アルバイトのはじまり
「アスパラは根元が硬いから切り落として、皮を剥いてね。ベーコンはブロックだから、大きめの一口大かしら」
叔母さんはパスタを茹でながら指示を飛ばしていく。私は言われたことをこなしていくだけだ。材料も少ないのでついていける。
「調味料も合わせておきましょう。多めのオリーブオイルでアスパラとベーコンを炒めて、醤油とみりんを用意しましょうか」
「アスパラは斜め薄切りでいいですか?」
「ええ、大丈夫よ」
アスパラの皮を剥きつつ確認をする。3本分を斜め薄切りにしてベーコンと一緒に炒め始めた。
茹で上がったパスタを水切りして、フライパンへ投入。一緒に混ぜ合わせて軽く炒める。
「香り付けとパスタのくっつき防止にごま油を垂らすわね」
2,3滴ごま油を垂らすといい香りが広がった。

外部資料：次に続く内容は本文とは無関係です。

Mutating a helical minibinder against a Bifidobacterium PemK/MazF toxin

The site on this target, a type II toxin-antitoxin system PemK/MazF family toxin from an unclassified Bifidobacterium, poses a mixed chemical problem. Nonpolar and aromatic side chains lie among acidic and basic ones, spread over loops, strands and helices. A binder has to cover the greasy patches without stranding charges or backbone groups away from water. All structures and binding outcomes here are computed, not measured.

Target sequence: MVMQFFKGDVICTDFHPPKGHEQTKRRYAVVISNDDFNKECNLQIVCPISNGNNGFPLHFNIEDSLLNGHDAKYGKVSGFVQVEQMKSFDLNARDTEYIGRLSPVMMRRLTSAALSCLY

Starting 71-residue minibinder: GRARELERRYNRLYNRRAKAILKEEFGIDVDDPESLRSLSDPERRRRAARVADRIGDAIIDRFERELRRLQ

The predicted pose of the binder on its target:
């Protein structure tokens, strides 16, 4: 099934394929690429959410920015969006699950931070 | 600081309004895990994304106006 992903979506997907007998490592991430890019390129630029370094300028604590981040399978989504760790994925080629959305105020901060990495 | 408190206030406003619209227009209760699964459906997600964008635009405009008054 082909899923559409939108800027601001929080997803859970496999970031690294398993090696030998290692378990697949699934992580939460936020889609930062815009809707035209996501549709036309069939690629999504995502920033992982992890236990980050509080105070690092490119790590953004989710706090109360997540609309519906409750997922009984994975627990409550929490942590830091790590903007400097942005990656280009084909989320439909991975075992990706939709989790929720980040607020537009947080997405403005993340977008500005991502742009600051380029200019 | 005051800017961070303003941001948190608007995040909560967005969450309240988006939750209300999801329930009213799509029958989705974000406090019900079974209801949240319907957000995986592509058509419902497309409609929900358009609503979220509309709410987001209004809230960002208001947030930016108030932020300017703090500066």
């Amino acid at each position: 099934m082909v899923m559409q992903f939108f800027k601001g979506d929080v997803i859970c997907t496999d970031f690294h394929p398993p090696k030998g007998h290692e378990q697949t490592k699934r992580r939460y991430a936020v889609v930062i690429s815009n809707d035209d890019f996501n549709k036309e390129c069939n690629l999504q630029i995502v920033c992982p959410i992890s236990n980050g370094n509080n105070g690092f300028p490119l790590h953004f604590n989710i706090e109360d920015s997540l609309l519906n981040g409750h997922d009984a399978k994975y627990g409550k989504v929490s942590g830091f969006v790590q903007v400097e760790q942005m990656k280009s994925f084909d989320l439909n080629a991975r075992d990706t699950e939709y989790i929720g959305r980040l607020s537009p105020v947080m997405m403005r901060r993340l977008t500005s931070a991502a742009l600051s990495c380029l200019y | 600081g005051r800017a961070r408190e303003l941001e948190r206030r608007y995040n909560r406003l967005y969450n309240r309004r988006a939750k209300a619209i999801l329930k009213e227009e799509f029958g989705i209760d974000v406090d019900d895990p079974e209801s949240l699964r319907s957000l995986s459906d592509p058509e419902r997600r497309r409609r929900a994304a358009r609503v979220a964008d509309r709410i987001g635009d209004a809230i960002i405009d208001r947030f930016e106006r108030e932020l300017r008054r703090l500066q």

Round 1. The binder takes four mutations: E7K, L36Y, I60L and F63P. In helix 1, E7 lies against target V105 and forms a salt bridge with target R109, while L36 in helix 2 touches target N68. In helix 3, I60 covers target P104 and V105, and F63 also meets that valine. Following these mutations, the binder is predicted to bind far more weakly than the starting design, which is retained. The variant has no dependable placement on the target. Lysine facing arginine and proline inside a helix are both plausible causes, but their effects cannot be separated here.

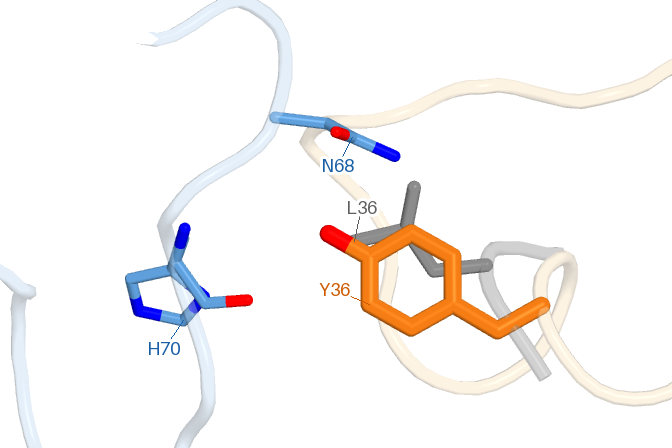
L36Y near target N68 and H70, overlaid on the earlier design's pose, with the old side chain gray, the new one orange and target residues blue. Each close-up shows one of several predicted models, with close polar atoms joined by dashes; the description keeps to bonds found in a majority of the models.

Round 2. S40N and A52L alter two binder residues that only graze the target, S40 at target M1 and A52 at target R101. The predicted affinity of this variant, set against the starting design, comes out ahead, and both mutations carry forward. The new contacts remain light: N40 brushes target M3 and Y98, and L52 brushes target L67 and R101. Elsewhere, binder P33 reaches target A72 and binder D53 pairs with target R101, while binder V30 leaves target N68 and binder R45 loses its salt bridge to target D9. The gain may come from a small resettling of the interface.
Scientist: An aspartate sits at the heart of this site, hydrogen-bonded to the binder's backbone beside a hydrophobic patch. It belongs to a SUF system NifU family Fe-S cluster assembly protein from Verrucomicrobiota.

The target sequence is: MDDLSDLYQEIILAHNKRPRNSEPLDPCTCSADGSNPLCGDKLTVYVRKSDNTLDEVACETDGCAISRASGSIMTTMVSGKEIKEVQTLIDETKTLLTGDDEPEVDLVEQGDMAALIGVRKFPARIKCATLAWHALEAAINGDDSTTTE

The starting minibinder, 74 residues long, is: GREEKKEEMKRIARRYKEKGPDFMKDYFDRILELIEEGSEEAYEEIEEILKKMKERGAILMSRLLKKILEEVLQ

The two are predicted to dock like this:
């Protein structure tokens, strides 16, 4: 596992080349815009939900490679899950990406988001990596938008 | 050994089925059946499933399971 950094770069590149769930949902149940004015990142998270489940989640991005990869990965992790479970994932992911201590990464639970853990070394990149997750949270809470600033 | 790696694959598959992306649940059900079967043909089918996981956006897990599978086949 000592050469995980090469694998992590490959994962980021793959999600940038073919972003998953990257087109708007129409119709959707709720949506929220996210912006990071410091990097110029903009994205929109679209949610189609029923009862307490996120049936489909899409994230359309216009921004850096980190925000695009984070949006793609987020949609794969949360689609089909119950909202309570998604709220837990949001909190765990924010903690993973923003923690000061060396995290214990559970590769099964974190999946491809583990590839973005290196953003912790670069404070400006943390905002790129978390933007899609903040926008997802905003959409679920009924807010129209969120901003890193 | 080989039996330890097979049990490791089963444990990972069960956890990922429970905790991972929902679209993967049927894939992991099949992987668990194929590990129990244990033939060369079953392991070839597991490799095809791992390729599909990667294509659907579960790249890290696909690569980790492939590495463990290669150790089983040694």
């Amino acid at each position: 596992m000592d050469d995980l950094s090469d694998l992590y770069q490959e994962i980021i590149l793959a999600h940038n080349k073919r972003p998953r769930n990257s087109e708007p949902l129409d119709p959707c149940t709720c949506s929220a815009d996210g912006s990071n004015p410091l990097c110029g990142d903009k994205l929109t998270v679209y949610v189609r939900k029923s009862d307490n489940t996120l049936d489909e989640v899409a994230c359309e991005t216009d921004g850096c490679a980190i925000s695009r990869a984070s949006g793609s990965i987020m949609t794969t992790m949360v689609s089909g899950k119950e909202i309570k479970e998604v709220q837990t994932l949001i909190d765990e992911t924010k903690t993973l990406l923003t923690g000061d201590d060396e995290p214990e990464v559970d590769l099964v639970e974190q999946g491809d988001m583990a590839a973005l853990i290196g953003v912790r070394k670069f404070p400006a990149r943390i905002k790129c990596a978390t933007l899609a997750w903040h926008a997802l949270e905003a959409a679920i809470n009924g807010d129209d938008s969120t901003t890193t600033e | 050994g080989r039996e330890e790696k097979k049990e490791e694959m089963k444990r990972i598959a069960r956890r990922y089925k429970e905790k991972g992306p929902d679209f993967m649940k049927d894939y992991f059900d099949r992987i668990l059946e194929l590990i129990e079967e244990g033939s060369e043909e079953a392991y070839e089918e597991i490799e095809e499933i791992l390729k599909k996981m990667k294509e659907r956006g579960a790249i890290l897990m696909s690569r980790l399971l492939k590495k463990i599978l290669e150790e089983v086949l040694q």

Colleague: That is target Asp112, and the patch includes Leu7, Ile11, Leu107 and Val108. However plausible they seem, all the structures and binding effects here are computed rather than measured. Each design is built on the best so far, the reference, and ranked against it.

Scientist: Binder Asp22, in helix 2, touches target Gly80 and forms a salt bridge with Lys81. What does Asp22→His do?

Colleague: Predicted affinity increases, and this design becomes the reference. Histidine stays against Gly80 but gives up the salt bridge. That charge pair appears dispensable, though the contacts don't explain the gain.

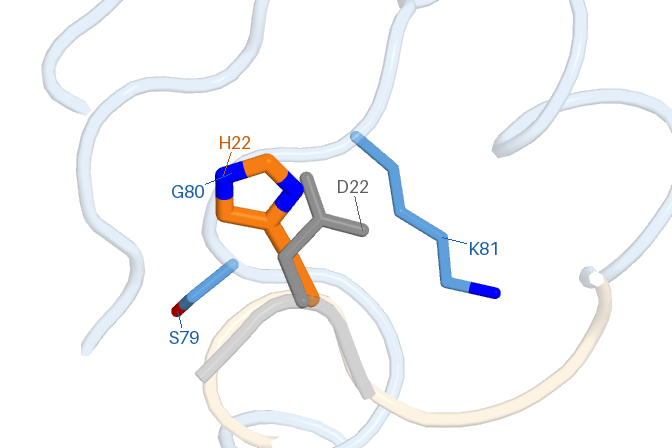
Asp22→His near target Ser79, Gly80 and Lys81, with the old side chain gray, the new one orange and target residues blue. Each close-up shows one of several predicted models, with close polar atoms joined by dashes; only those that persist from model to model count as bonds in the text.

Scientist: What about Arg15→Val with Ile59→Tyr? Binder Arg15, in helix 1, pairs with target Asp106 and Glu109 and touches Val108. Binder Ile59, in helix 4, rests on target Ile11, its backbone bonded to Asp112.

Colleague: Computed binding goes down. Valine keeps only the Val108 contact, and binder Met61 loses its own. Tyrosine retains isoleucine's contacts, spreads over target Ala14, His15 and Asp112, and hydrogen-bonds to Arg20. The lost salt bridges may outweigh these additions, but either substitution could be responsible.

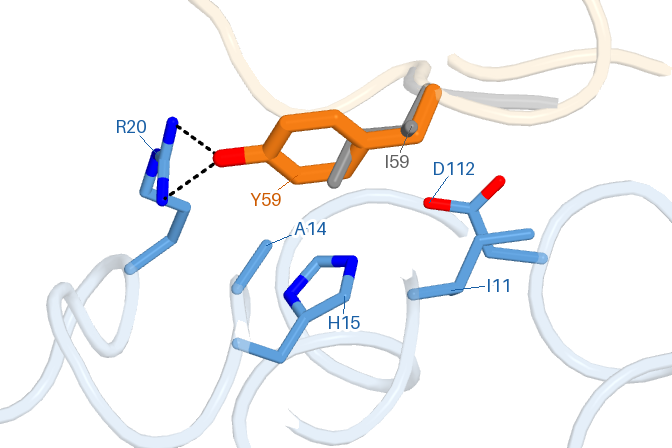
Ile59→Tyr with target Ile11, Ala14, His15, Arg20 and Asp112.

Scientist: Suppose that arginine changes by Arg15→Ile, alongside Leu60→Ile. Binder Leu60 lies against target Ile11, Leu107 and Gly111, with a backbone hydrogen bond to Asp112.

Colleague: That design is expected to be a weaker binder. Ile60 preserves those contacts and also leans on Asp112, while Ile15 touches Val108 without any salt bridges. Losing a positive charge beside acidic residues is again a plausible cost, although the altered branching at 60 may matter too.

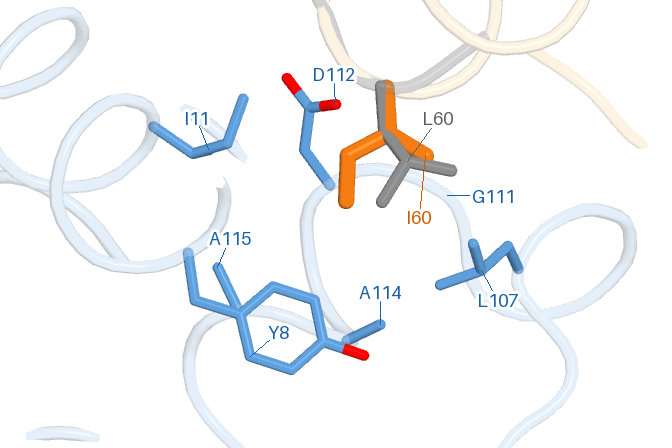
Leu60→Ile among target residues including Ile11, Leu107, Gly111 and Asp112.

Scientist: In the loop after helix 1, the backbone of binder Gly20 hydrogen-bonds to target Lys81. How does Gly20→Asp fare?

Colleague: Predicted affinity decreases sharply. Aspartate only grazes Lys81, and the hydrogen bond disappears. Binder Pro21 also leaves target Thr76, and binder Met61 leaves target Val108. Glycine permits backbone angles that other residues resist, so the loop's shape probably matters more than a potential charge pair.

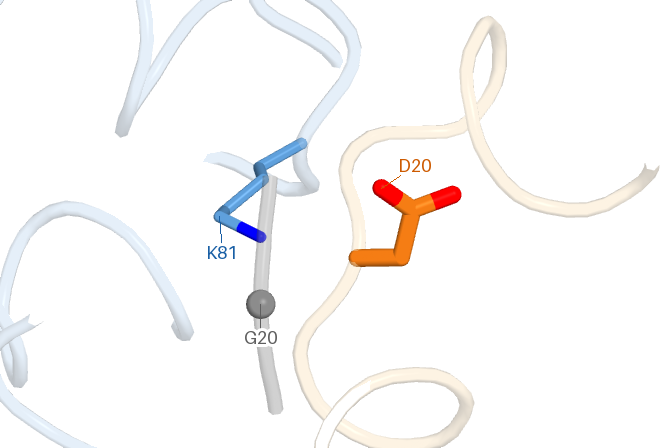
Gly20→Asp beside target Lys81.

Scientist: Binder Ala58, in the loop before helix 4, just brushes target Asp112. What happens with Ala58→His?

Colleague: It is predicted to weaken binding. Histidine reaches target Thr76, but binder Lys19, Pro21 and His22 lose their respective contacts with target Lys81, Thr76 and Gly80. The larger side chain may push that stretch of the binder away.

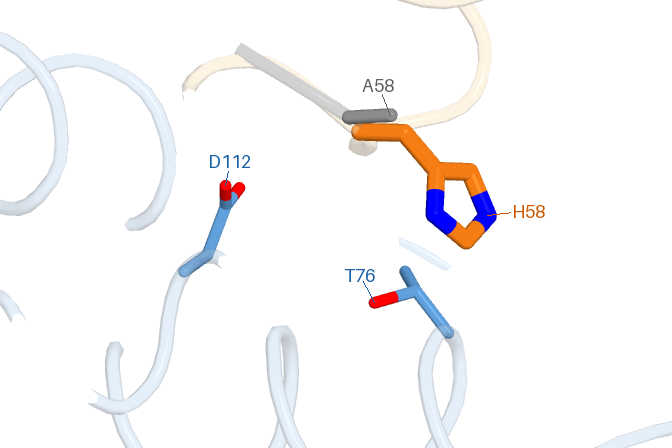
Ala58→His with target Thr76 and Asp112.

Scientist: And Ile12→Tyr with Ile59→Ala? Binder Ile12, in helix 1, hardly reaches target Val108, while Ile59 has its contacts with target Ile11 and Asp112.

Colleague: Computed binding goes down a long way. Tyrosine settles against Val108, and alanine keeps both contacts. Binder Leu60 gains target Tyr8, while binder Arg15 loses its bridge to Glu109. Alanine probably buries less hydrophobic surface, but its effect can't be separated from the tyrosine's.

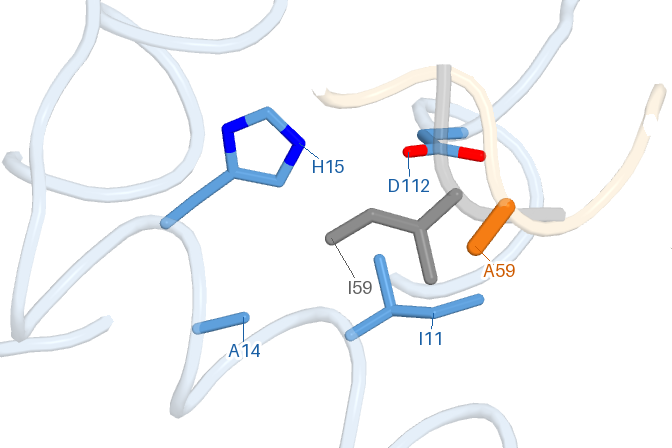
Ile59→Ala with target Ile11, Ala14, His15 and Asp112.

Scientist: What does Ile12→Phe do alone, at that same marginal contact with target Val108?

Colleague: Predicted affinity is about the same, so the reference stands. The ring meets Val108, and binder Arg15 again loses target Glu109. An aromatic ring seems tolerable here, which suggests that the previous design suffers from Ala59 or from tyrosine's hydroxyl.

そこに醤油とみりんを足して、煮詰めたら出来上がり。
「はい、簡単で申し訳ないけどアスパラとベーコンの和風パスタ出来上がり〜」
「ほとんどパスタ茹でる時間で出来ちゃいましたね」
「それはさちちゃんが補助に入ってくれたからね。こうやって役割分担が出来ると料理はとても楽になるわ」
「なるほど、勉強になります」
作ったパスタをお皿に盛って、奥野くんの前に置いた。
「いただきます」
と声をかけて一口食べると、アスパラの食感にベーコンの旨味、ごま油と醤油の香りが大変美味しかった。
「うん、美味しいわね。さちちゃんも包丁さばき中々だったし、これから楽しくなりそうだわぁ」
そうして私の料理補助のアルバイトはスタートした。